LE FILS.- Là, je suis mort ?

LA MÈRE.- Non, mon chéri.

LE FILS.- Et toi, tu es morte ?

LA MÈRE.- Non. Dors.

LE FILS.- Tu y vas ?

LA MÈRE.- C’est l’heure.

LE FILS.- Pas déjà.

LA MÈRE.- Il faut que j’y aille.

LE FILS.- Un peu, reste. Le temps que je m’endorme.

LA MÈRE.- Je vais être en retard.

LE FILS.- Quand je me réveillerai, tu seras là.

LA MÈRE.- Comme tous les jours.

LE FILS.- Pas comme tous les jours. Un jour, je me réveillerai, et tu ne seras pas là.

LA MÈRE.- Pourquoi dis-tu ça ?

LE FILS.- Parce que c’est vrai. Reste.

LA MÈRE.- Je devrais être déjà partie.

LE FILS.- Et si demain… je ne me réveille pas ?

LA MÈRE.- Ne dis pas des choses comme ça.

LE FILS.- Maman.

LA MÈRE.- Oui.

LE FILS.- Tu savais qu’il y a des fleurs même en hiver ? À l’école, on l’a vu.

LA MÈRE.- Tu me diras ça demain.

LE FILS.- Maman.

LA MÈRE.- Je vais être en retard à l’hôpital.

LE FILS.- La lumière, tu la laisses.

LA MÈRE.- La lumière, tu n’as jamais dormi avec.

LE FILS.- S’il te plaît.

LA MÈRE.- Si je la laisse, tu ne vas pas dormir.

LE FILS.- Celle du couloir, juste. Elle se glissera sous la porte, et ce sera bien.

LA MÈRE.- D’accord. Je ferme maintenant. Bonne nuit, mon fils.

LE FILS.- Au revoir.

Il faut que je te dise. Il n’y a que trois jours importants dans la vie d’un homme :

Hier, aujourd’hui, et demain.

D’où tu es, si tu regardes bien, tu peux voir dans le noir.

Tu peux voir l’enfant seul, dans son lit.

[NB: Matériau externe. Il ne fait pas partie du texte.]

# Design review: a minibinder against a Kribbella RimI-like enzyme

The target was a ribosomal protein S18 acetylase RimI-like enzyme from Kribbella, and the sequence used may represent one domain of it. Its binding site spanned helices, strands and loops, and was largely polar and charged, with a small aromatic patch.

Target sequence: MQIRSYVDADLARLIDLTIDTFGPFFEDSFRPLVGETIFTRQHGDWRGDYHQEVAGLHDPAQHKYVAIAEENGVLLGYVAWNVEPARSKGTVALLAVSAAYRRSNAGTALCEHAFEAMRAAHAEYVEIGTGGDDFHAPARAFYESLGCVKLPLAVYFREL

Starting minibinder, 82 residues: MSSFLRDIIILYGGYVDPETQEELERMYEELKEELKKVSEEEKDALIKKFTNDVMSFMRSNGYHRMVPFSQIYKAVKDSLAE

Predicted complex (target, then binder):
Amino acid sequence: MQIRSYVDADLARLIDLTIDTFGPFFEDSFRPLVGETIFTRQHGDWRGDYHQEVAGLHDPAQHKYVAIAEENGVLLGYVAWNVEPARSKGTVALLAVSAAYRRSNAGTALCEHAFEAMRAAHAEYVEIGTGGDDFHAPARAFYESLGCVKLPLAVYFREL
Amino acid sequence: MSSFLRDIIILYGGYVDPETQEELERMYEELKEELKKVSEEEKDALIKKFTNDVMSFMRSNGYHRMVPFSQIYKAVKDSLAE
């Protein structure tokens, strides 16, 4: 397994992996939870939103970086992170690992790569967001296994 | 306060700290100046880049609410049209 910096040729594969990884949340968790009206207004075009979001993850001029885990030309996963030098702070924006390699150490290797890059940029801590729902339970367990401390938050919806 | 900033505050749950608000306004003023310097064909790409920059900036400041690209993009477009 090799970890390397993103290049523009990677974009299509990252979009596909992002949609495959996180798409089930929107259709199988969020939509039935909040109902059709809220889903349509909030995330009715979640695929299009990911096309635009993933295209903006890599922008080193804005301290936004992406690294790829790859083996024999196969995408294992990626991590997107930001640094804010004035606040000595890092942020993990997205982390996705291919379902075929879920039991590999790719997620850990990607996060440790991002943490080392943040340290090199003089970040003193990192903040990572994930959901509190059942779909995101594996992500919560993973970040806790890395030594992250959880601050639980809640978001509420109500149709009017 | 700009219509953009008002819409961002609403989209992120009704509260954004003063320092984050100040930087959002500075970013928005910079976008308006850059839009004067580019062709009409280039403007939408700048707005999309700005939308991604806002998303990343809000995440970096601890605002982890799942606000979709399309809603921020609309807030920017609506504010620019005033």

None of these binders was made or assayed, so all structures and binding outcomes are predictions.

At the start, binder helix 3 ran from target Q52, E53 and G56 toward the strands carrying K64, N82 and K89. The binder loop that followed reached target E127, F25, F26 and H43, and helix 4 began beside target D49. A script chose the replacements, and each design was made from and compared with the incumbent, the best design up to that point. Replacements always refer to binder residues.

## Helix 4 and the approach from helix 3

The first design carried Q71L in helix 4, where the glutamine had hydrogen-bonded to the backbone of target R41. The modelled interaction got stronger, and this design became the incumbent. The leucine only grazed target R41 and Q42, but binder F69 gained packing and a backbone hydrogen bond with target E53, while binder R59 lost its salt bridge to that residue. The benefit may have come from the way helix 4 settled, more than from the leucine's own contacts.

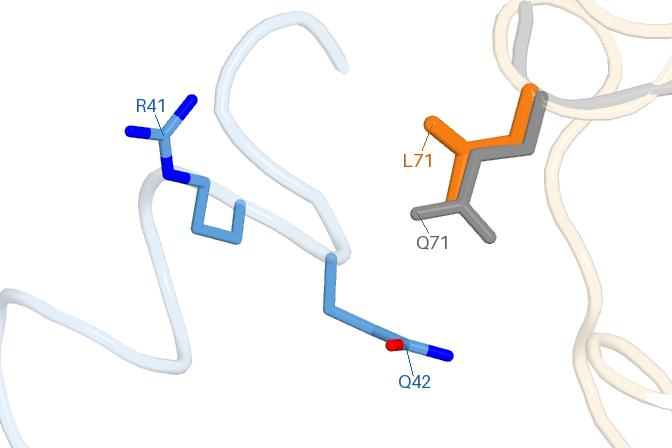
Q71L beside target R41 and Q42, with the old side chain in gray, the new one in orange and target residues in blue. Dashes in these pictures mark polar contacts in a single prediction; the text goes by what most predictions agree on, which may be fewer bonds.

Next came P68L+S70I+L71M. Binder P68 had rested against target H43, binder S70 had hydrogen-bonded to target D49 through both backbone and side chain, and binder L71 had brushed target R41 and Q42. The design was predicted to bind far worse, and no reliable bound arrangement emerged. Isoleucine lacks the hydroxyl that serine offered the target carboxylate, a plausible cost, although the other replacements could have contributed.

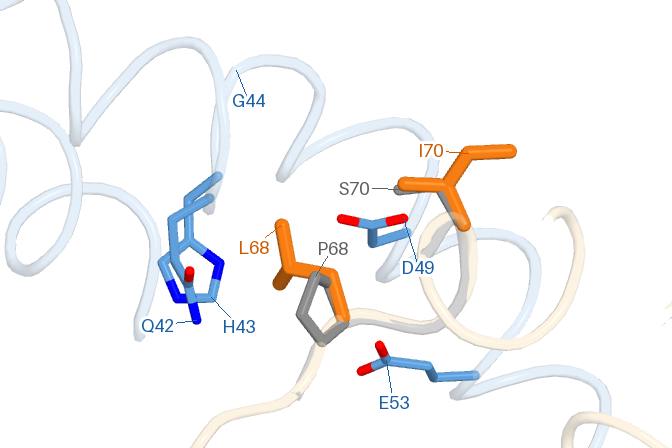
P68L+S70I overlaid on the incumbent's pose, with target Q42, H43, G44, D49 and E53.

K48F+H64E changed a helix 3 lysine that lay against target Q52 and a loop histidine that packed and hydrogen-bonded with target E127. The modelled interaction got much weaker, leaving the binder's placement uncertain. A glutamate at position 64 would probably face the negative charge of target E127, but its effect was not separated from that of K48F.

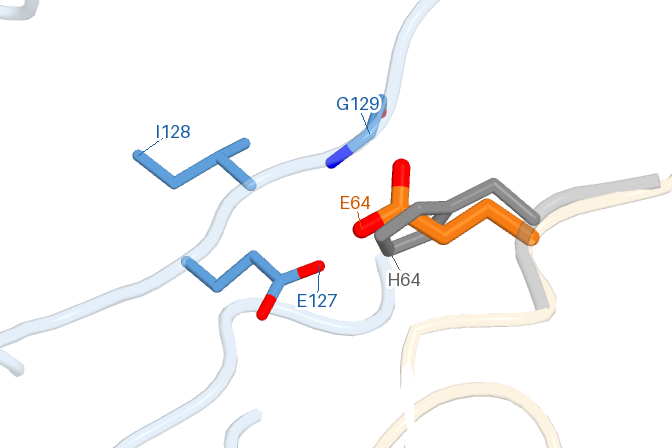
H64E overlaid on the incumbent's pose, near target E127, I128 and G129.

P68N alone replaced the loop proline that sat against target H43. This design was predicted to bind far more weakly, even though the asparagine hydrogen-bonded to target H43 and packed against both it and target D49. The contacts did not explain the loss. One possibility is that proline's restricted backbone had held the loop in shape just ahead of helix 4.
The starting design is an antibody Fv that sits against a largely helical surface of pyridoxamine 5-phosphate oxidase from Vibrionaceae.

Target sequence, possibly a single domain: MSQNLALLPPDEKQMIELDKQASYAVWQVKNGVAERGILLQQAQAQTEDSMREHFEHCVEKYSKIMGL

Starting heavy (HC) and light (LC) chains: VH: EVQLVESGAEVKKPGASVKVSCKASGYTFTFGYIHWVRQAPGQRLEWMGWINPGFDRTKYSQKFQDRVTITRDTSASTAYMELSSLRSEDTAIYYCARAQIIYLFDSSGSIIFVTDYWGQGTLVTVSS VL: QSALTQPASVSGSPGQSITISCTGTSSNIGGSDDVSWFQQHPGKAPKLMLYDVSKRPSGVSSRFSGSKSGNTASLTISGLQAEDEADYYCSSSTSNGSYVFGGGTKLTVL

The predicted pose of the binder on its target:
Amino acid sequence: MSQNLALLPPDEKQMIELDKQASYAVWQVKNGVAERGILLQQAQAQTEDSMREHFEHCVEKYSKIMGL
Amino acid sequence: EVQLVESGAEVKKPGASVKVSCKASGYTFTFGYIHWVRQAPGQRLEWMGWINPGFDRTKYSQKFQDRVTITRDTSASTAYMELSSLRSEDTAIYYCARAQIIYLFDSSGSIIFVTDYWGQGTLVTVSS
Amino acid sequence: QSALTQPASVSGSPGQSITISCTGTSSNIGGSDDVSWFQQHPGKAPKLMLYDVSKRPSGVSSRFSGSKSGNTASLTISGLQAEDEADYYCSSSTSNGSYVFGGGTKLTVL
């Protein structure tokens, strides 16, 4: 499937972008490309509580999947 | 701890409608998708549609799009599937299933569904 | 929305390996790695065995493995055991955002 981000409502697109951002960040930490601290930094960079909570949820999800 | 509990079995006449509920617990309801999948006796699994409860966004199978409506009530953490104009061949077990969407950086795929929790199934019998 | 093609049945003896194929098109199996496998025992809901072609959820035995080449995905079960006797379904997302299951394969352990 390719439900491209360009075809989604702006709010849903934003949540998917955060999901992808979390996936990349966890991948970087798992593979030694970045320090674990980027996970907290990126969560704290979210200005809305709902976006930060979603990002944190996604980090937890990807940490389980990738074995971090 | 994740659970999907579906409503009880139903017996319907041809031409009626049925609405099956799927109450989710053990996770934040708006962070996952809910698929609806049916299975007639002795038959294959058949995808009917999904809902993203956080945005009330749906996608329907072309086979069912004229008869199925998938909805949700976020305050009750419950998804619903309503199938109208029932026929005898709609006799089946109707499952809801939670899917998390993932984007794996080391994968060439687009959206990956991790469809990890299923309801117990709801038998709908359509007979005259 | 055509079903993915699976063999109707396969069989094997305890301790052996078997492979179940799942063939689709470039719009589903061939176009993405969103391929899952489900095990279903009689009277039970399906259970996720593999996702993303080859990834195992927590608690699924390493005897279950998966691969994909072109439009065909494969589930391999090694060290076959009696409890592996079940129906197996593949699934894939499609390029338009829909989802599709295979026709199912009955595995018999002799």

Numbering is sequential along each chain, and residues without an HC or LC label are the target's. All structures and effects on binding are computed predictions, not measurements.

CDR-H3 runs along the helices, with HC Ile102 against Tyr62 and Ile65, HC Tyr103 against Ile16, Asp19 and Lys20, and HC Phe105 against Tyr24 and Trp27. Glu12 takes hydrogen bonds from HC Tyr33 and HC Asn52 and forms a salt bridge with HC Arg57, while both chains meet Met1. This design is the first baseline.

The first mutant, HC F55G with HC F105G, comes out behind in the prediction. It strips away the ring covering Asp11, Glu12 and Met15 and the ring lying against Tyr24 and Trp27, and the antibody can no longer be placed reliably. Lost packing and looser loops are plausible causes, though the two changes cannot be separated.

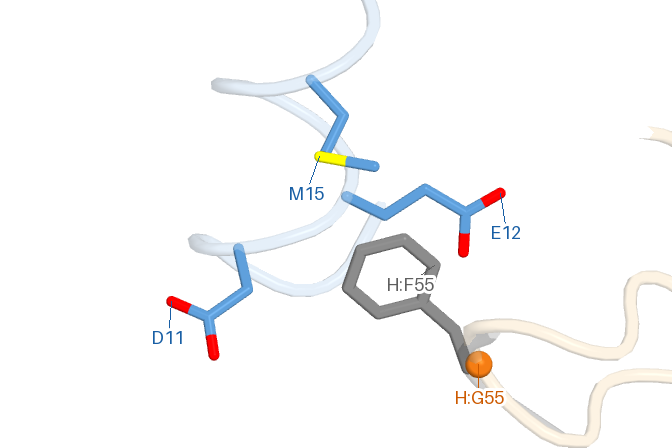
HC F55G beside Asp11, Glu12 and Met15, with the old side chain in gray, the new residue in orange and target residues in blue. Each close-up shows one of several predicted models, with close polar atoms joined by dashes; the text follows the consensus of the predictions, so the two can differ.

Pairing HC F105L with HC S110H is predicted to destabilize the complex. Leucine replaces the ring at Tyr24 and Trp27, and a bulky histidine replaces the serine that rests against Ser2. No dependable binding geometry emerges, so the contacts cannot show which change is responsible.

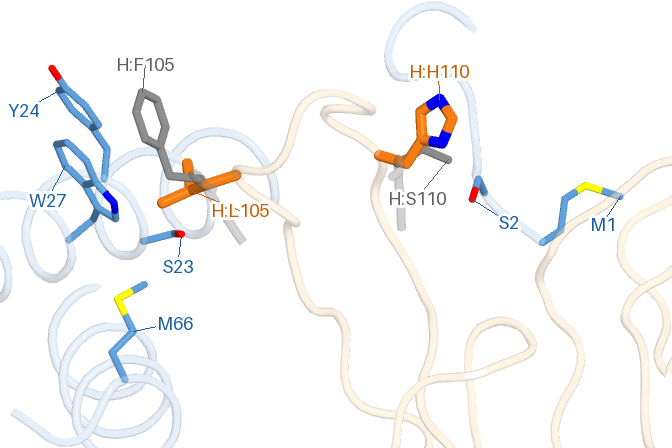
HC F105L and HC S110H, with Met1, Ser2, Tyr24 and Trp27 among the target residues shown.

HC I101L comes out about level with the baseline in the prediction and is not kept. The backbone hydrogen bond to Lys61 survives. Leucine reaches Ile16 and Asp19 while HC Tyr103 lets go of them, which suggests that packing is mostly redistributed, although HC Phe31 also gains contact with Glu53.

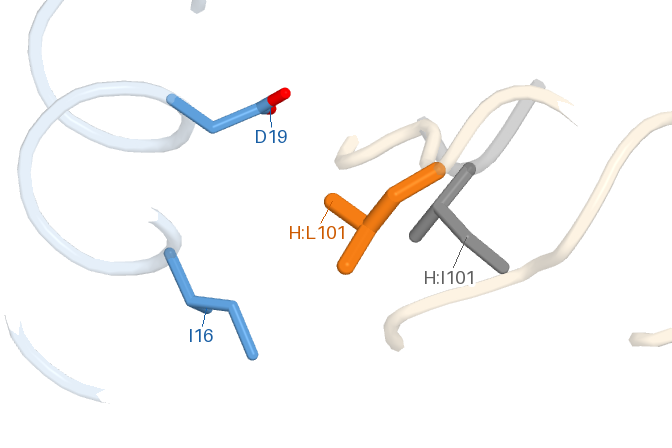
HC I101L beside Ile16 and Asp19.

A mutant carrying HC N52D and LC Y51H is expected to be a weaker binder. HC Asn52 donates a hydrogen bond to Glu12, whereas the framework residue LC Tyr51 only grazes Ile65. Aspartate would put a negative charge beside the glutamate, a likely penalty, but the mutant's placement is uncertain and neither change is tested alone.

Regarde. Tu verras qu’il ne dort pas.

Il a les yeux ouverts et, dans ses yeux, il y a des images.

Ce soir, comme tous les soirs, sa mère est partie.

En attendant son retour, il pense aux jolies choses et le sommeil le prend.

Au matin, elle est là, assise au bord de l’enfant. Et c’est un nouveau jour qu’elle apporte.

Mais ce soir, il ne dort pas. Il a des images.

Tellement, qu’il se lève.

Vois comme il se lève.

Dis-toi qu’il va vers la lumière qui l’attend derrière la porte.

Ouvre.

Dans le couloir, personne. Que lui et la lumière.

Un couloir, c’est fait pour être traversé. Alors il le traverse.

Au mur, il y a des photos.

Les souvenirs, l’enfant passe devant sans les regarder.